Technically it is possible to do this procedure safely. You can open up the renal arteries most of the time. We used experienced operators who went though a brief training period before we allowed them to participate in the randomized trial. The complication rate from the procedure is very low. Despite that, there wasn’t a benefit. I think one of the reasons is that the medical therapy has just gotten better. We now have drugs that can block the systems that are responsible for hypertension and adverse outcomes in these patients to the degree that opening the renal artery just doesn’t add very much.

So what is the prognosis today for people with renal artery stenosis?

If you look at the outcomes in both groups or even just in the medical therapy alone group, they are pretty good. There were relatively few deaths. There were relatively few strokes and heart attacks. There were relatively few people who went on to end-stage renal failure. A majority of patients did well on the medical therapy despite the fact that these are elderly people often times with hypertension and chronic kidney disease. A high percentage of patients had diabetes. But despite that, they did relatively well with the medical therapy.

We’ve come up with a medical regimen that’s practical and very effective in these patients. That may be one of the most important outcomes from the trial. Besides just answering this question about whether the stenting is useful, we’ve sort of established what could become the standard medical approach to treating these patients. I’m very interested in that because that’s something that’s hardly been written about at all.

Tell us about the study team and the role of Brown, Lifespan, and your practice groups.

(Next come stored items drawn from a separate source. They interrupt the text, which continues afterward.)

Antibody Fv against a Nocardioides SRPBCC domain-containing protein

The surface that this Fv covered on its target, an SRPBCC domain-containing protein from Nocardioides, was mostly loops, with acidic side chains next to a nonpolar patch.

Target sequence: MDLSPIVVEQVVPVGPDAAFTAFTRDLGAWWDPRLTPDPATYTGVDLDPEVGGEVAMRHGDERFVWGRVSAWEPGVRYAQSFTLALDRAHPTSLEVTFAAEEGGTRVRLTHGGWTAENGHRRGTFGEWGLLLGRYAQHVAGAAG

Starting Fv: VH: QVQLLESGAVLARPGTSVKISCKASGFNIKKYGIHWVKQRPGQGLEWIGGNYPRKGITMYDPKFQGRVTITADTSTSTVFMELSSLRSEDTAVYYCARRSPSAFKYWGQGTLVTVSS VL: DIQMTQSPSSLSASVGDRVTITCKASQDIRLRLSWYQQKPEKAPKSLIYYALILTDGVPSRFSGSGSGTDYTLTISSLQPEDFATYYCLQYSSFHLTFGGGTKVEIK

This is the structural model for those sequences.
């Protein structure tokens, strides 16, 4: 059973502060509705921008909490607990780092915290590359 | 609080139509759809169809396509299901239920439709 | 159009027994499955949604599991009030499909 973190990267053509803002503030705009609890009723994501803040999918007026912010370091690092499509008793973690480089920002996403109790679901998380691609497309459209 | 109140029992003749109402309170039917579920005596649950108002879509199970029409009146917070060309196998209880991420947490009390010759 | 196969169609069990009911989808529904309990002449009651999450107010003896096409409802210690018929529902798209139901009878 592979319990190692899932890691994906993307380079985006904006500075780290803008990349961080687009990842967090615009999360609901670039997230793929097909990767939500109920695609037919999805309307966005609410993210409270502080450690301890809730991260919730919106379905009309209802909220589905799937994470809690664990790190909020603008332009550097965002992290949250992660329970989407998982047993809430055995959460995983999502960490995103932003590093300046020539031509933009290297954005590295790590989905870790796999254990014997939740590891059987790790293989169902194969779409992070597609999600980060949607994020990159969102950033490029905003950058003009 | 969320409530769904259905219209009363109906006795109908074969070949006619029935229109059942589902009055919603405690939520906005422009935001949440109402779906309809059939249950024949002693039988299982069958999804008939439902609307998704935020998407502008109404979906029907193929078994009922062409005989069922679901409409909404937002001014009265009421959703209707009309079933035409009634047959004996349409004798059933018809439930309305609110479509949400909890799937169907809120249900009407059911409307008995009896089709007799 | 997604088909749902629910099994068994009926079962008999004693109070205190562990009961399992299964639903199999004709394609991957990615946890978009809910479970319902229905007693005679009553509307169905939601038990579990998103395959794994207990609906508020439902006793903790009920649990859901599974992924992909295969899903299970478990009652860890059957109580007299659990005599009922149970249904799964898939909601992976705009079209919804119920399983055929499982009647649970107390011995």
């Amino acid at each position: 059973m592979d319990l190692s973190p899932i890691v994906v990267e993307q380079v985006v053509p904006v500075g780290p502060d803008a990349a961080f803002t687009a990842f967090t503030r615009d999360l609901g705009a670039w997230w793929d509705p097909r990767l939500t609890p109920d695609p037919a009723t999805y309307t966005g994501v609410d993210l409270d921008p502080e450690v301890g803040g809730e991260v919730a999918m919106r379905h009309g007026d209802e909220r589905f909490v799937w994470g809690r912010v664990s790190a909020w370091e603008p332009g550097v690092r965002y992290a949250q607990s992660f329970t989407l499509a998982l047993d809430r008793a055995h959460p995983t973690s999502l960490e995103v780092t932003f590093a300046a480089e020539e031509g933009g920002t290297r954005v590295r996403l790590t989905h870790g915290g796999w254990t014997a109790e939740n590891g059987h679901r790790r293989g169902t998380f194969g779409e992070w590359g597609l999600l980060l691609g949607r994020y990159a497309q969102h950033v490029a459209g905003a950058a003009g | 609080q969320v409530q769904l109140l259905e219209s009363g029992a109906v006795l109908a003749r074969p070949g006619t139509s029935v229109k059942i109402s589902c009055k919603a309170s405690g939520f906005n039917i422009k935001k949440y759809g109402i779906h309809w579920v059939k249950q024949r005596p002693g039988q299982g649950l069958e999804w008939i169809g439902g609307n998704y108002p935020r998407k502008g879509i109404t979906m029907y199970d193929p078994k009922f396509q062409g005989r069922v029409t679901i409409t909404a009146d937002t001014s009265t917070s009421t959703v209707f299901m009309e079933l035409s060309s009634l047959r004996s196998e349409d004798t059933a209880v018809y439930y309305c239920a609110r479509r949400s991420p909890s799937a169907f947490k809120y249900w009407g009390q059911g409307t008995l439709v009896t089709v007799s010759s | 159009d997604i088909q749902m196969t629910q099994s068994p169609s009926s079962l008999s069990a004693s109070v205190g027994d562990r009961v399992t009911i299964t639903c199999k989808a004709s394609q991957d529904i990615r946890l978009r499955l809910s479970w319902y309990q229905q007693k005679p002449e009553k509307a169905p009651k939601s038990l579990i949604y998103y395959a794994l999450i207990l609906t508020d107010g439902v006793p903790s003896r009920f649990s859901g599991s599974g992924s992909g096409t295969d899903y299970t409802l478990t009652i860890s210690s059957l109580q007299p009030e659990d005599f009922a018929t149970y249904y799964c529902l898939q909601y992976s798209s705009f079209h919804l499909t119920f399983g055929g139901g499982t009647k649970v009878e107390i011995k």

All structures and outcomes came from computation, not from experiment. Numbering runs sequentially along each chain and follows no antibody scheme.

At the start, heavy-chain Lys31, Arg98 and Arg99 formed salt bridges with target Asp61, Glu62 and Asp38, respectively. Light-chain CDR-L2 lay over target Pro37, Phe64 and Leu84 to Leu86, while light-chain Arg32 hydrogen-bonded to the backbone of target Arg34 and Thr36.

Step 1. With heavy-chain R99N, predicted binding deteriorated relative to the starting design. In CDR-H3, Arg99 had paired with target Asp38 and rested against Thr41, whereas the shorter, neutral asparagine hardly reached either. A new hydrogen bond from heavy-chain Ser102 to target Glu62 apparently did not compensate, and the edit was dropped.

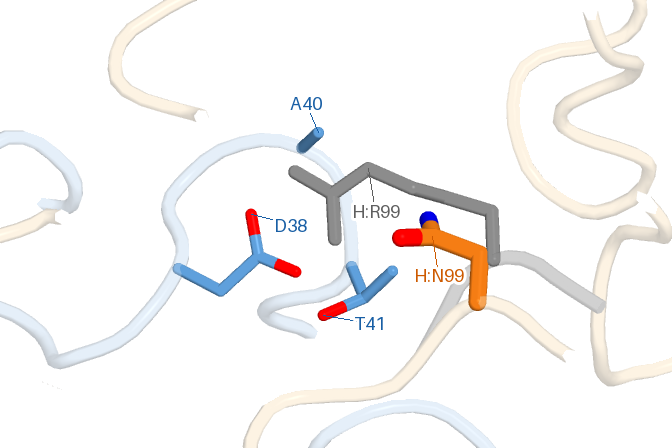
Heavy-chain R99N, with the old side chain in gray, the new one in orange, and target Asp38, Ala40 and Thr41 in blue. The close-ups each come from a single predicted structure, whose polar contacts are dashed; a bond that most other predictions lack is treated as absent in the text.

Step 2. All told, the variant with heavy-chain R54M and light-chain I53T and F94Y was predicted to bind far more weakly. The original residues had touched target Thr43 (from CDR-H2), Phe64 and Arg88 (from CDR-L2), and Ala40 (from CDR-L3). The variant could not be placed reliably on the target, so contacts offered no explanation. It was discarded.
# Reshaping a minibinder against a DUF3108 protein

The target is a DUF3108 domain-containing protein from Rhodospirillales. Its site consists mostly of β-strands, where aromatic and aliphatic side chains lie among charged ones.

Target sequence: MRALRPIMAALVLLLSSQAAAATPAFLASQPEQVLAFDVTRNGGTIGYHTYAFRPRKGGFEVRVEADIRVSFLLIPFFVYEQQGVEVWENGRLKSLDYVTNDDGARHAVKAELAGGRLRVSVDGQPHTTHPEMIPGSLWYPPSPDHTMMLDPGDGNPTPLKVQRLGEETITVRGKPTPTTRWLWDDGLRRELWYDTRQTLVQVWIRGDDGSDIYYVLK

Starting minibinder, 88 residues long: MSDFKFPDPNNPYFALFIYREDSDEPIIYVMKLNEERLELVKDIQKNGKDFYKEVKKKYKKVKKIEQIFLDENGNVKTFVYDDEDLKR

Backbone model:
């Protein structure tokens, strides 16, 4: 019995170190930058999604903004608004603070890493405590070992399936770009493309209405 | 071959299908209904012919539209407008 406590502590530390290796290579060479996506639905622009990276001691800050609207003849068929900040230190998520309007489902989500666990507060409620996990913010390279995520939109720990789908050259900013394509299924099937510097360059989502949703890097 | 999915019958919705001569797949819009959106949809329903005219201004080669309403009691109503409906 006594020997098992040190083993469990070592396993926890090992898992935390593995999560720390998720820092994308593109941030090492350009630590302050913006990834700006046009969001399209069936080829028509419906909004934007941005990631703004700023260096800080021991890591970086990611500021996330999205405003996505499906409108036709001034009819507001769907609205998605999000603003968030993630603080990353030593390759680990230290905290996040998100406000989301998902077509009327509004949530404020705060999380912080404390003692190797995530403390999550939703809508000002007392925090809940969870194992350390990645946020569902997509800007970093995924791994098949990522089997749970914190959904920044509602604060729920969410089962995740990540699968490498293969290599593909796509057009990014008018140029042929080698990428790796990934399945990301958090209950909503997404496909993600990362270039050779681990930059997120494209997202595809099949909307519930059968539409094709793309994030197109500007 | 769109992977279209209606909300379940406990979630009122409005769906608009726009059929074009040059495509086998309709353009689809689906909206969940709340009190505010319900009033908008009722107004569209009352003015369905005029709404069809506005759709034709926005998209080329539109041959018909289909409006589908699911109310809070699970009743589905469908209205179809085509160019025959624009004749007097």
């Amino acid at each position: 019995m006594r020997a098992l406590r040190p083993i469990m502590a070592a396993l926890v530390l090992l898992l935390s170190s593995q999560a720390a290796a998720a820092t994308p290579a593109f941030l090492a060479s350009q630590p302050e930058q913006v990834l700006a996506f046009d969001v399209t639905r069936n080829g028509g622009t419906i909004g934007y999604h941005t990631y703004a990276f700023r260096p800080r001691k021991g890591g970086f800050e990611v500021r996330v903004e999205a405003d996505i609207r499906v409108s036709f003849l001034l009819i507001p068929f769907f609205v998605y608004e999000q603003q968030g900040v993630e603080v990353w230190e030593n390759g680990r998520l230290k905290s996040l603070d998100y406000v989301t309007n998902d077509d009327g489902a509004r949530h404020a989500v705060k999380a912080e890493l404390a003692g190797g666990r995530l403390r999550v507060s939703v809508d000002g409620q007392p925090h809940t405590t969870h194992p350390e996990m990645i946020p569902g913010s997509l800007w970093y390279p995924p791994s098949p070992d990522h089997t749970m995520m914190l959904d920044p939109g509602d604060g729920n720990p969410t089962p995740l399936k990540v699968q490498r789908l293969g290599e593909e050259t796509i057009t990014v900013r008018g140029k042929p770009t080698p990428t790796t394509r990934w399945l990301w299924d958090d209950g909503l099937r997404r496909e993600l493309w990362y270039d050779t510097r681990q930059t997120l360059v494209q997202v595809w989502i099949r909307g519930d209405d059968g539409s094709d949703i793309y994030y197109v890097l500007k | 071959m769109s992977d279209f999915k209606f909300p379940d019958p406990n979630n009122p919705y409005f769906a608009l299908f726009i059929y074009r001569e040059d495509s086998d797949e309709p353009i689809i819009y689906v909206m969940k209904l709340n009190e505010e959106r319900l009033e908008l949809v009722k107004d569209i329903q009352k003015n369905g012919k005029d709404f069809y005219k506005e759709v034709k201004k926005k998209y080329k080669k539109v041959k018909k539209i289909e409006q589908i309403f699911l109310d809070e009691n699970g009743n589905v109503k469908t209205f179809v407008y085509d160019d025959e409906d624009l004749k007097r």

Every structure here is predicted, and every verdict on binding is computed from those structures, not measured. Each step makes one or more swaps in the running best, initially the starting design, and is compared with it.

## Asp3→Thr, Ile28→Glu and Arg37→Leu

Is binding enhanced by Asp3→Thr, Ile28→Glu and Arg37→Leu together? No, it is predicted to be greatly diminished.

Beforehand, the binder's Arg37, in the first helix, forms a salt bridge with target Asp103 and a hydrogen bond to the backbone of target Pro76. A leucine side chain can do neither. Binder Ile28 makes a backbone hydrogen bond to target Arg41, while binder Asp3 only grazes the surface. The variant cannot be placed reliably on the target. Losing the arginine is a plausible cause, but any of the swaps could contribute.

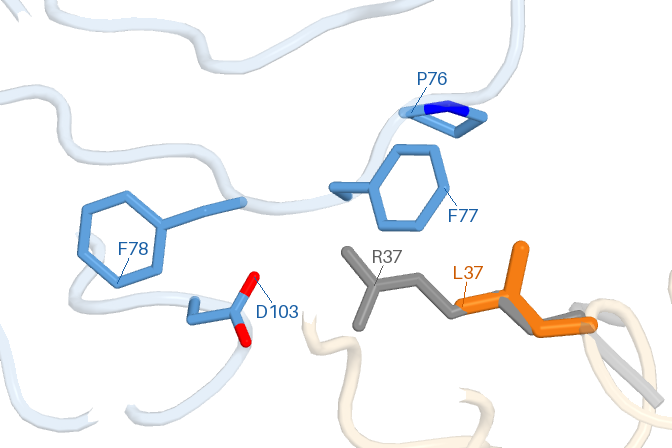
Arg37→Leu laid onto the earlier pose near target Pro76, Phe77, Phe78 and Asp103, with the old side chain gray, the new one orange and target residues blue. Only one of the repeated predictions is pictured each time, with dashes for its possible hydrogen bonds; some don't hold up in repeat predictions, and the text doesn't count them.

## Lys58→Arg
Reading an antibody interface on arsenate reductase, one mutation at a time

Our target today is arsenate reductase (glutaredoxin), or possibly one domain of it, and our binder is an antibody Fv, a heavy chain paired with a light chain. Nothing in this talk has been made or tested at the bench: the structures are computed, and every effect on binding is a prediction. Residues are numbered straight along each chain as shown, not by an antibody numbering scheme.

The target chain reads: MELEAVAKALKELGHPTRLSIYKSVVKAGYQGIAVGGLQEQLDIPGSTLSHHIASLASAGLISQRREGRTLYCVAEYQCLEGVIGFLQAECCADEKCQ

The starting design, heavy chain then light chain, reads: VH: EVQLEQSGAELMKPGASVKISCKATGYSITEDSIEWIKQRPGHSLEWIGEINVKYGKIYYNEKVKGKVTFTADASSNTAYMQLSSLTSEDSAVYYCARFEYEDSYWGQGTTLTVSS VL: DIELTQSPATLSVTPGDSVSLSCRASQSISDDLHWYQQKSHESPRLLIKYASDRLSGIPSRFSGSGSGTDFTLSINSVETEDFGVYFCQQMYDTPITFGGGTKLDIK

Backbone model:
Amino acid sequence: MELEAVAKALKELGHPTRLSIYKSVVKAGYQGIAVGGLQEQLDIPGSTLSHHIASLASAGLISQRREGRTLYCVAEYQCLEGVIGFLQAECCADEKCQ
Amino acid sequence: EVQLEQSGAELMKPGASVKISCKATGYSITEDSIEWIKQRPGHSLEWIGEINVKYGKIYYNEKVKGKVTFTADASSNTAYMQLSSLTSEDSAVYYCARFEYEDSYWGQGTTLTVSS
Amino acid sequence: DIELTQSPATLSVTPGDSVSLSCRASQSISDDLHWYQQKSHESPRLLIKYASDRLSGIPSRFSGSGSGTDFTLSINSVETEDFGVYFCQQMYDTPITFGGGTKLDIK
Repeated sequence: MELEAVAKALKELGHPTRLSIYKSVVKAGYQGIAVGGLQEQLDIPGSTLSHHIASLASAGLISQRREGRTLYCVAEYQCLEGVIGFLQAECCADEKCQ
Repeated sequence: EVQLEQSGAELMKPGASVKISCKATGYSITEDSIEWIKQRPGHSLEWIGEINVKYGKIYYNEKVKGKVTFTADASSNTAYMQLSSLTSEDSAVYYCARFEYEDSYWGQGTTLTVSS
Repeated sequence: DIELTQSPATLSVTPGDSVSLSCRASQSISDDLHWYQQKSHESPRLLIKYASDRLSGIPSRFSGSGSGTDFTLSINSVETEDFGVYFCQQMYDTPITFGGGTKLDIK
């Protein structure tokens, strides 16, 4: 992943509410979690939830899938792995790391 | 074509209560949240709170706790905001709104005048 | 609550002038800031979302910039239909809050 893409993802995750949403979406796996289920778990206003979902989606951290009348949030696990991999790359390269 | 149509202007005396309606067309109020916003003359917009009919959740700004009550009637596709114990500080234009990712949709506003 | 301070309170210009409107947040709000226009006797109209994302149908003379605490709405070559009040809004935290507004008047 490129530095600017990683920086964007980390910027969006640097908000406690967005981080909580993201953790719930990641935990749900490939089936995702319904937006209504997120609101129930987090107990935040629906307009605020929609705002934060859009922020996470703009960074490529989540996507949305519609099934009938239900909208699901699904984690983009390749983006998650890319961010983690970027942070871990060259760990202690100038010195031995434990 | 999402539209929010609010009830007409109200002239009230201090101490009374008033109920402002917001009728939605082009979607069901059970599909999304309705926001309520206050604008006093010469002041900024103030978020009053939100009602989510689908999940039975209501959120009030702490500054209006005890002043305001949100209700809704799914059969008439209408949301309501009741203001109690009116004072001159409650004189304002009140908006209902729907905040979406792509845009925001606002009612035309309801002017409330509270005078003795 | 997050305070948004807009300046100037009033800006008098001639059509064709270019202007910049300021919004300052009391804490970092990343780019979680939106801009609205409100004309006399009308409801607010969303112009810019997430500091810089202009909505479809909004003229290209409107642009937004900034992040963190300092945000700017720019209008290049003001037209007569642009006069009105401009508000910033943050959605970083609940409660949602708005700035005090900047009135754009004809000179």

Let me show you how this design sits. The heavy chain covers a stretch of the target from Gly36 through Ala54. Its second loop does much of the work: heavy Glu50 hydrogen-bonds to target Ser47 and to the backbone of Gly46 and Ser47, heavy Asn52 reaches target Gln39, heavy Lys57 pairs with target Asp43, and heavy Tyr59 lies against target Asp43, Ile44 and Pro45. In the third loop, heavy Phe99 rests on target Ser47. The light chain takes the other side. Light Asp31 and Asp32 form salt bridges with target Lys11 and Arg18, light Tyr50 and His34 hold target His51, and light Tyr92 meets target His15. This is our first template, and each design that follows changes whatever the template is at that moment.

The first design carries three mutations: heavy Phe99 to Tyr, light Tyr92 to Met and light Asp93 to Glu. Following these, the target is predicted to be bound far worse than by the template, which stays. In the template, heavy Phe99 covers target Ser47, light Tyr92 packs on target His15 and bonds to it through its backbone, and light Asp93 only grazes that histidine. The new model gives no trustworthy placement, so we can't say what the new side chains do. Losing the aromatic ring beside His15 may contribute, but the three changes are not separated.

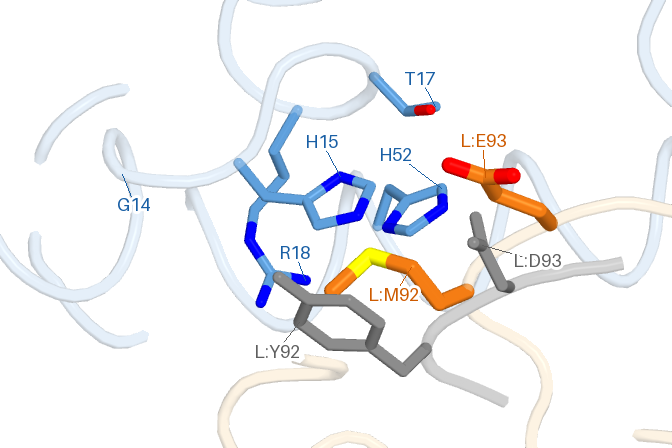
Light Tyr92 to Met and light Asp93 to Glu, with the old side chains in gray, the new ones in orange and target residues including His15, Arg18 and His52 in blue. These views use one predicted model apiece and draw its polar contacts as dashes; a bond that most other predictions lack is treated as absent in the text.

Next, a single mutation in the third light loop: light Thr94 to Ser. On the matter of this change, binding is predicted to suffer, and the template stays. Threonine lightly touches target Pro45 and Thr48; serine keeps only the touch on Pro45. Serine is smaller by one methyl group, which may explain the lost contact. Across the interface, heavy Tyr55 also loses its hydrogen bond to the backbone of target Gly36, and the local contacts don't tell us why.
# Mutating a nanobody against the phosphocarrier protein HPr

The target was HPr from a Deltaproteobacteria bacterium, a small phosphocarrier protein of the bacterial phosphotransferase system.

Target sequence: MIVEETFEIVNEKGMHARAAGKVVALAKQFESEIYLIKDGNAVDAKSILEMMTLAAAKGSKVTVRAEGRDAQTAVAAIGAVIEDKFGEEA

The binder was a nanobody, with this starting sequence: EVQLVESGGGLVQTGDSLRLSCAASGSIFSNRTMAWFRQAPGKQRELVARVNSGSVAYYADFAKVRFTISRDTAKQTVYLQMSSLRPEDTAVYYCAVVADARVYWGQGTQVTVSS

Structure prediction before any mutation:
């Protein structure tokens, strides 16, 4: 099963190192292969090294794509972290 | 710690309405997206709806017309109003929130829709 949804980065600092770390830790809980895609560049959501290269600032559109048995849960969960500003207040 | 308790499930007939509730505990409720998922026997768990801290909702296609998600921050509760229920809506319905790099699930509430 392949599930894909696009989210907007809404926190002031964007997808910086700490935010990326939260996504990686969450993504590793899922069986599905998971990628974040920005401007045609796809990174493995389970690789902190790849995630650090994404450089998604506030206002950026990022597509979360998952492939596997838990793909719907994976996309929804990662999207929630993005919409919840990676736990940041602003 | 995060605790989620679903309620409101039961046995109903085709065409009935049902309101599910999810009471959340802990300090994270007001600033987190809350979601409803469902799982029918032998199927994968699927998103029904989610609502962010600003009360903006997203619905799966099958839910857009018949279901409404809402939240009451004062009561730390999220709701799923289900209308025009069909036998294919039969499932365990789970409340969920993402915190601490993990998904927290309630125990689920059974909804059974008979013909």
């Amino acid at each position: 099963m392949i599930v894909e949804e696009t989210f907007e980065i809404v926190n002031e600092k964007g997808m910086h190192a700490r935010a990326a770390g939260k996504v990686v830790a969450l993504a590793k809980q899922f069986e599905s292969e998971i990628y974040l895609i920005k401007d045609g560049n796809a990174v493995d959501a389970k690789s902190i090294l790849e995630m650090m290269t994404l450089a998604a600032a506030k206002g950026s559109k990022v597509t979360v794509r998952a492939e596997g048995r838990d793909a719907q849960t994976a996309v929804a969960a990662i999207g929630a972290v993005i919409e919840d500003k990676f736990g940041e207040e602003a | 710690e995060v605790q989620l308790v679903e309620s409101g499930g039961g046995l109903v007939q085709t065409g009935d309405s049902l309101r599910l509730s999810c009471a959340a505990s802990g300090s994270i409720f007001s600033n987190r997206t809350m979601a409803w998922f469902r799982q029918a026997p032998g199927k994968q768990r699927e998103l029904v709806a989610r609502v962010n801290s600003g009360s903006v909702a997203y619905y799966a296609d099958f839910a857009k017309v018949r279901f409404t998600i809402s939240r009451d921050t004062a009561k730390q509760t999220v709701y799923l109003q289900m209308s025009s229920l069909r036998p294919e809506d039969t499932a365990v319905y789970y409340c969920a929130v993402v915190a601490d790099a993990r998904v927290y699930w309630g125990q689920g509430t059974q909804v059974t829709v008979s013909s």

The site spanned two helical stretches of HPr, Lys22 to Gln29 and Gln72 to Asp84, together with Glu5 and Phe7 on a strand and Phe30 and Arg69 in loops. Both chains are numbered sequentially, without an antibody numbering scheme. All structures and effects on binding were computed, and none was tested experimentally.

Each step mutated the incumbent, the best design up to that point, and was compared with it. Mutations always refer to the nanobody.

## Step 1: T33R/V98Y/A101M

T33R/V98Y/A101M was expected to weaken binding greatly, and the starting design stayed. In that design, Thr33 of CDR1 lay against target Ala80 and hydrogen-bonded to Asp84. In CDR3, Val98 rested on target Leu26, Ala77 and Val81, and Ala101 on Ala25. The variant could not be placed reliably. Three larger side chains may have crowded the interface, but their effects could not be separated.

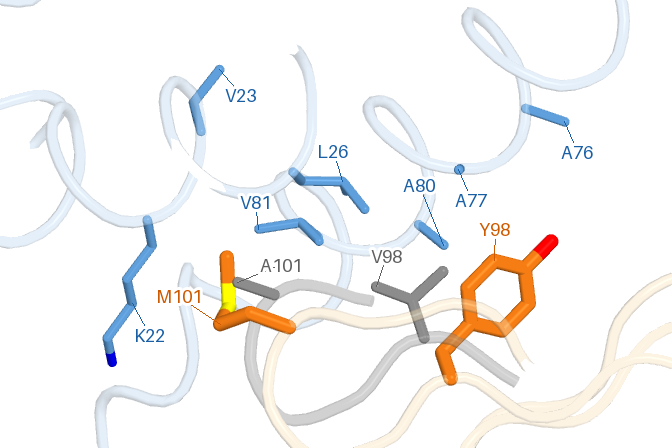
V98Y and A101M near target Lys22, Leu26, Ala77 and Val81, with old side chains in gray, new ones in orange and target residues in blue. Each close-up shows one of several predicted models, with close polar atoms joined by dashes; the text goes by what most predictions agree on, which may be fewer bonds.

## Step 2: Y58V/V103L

We had a research team that came from multiple disciplines. We had nephrologists and hypertension specialists who take care of a lot of patients with hypertension but don’t do procedures. We had interventional cardiologists and interventional radiologists who do the procedures, and some vascular surgeons. This was done at over 100 centers around the world. The majority of them were in the United States and Canada, but we also had sites in South America and Europe and in Australia and New Zealand. So it was an effort of a lot of people from different backgrounds, all of whom whether they did these procedures or not, were really hoping to get a definitive answer about whether this is a useful process.

In terms of Brown’s involvement, we were part of the administrative leadership of the study overall. I was the senior leader and study chair and chaired the steering committee and the operations committee which basically made all the decisions of the design and conduct of the trial. Dr. Tim Murphy was the co-PI for the study and a member of the operations group. He chaired the publications committee and also played a central role in both the design and implementation of the trial.

We were also one of the top enrolling centers in terms of entering patients into the trial. We also were one of the sites that enrolled the greatest percentage of minority patients. One of the goals of the study was to make sure that we had minorities sufficiently represented so the results would apply to them also.

We played a critical role in this study. It would never have been done without our participation. We were involved right from the beginning in the design of the trail and then all the way through its completion.

It was very carefully and well constructed study, about as good as you can do in this disease. Putting it together with all the previous trials that are also negative, I just don’t think there is any question of whether there is any benefit to this procedure. It’s relatively minor or close to nothing for the majority of patients with this disease.